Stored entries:
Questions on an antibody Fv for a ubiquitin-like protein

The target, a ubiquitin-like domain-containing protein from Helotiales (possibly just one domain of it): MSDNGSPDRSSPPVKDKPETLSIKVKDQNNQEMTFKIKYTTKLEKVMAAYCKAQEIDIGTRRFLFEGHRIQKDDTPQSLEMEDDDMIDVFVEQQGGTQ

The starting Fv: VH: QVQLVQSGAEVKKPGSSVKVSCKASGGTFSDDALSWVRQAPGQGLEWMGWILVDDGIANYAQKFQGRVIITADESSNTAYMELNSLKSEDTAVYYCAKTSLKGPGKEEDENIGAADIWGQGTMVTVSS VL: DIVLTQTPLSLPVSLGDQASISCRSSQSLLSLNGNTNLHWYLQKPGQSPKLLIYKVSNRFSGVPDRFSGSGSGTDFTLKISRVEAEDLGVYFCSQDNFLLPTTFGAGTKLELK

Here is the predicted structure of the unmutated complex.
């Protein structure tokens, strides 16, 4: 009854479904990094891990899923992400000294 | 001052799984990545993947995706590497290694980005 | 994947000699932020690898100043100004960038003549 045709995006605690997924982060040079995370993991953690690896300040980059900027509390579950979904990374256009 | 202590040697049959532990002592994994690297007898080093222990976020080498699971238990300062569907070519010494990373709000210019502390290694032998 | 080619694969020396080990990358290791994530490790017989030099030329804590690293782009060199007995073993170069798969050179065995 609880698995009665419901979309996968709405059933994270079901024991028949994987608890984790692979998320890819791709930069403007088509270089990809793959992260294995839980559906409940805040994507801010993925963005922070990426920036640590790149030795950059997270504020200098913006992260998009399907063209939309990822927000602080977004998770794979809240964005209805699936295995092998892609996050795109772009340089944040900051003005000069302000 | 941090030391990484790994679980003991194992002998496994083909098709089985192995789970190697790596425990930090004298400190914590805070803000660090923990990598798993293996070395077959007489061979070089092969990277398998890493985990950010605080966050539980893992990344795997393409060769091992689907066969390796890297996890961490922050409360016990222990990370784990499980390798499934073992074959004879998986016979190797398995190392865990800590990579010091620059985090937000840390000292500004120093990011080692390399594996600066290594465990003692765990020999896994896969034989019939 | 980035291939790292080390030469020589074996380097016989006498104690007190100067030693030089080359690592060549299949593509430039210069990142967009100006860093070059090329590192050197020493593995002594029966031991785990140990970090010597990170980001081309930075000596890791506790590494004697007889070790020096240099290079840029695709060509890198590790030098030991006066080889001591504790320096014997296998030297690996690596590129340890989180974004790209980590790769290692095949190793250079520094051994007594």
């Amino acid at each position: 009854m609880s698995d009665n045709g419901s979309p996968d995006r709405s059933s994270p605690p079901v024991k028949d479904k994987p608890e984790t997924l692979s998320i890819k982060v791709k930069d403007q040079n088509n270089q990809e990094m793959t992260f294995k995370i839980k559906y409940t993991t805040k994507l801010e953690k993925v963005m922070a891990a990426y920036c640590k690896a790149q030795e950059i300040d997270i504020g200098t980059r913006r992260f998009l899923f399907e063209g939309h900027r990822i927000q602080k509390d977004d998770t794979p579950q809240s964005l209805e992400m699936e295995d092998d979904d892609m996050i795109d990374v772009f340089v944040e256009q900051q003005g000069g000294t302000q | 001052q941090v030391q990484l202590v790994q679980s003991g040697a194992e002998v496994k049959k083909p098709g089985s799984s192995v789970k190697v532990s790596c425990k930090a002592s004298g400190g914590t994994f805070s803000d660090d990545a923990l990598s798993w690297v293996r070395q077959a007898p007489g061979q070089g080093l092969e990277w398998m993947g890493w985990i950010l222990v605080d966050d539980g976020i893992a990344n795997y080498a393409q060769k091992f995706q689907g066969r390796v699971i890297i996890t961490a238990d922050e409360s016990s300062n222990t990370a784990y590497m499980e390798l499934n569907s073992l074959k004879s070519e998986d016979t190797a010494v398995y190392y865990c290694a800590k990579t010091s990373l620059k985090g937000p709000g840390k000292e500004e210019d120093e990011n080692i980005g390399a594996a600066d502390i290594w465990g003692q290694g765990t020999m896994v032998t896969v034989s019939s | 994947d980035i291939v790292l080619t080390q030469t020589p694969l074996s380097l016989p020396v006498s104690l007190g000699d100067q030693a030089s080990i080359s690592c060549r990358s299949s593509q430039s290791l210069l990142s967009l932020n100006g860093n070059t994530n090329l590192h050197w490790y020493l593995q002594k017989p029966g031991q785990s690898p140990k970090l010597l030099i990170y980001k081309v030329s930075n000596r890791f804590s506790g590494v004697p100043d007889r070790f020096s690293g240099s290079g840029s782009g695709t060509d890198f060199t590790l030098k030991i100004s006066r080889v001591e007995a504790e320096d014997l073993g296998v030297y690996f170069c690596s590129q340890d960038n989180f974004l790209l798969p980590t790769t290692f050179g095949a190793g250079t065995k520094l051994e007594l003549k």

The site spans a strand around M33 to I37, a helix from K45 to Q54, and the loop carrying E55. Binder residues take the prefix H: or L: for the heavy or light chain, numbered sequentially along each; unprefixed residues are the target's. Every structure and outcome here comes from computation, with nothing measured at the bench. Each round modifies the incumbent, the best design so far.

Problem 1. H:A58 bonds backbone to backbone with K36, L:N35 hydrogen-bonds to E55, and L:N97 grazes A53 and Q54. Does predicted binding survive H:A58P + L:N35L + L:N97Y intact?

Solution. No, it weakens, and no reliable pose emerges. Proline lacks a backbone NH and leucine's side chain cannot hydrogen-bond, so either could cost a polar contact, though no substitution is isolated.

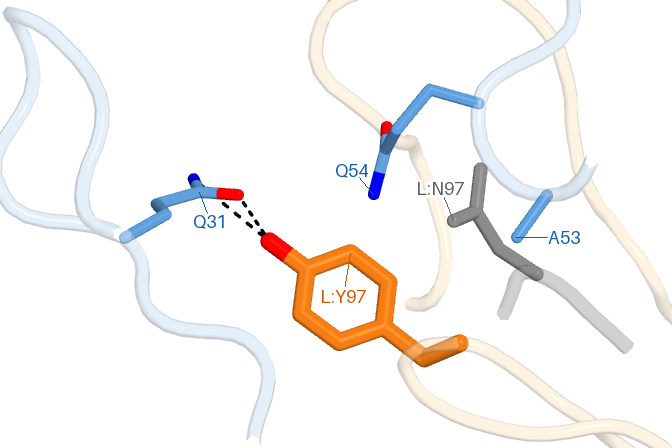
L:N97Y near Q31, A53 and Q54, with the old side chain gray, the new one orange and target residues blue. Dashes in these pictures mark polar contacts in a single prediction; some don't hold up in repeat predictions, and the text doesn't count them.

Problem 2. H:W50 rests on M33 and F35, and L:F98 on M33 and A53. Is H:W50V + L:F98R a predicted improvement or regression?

WORK ITEM: Return each line of the data where the word "like" appears.

EXERCISE OUTPUT:
Questions on an antibody Fv for a ubiquitin-like protein
The target, a ubiquitin-like domain-containing protein from Helotiales (possibly just one domain of it): MSDNGSPDRSSPPVKDKPETLSIKVKDQNNQEMTFKIKYTTKLEKVMAAYCKAQEIDIGTRRFLFEGHRIQKDDTPQSLEMEDDDMIDVFVEQQGGTQ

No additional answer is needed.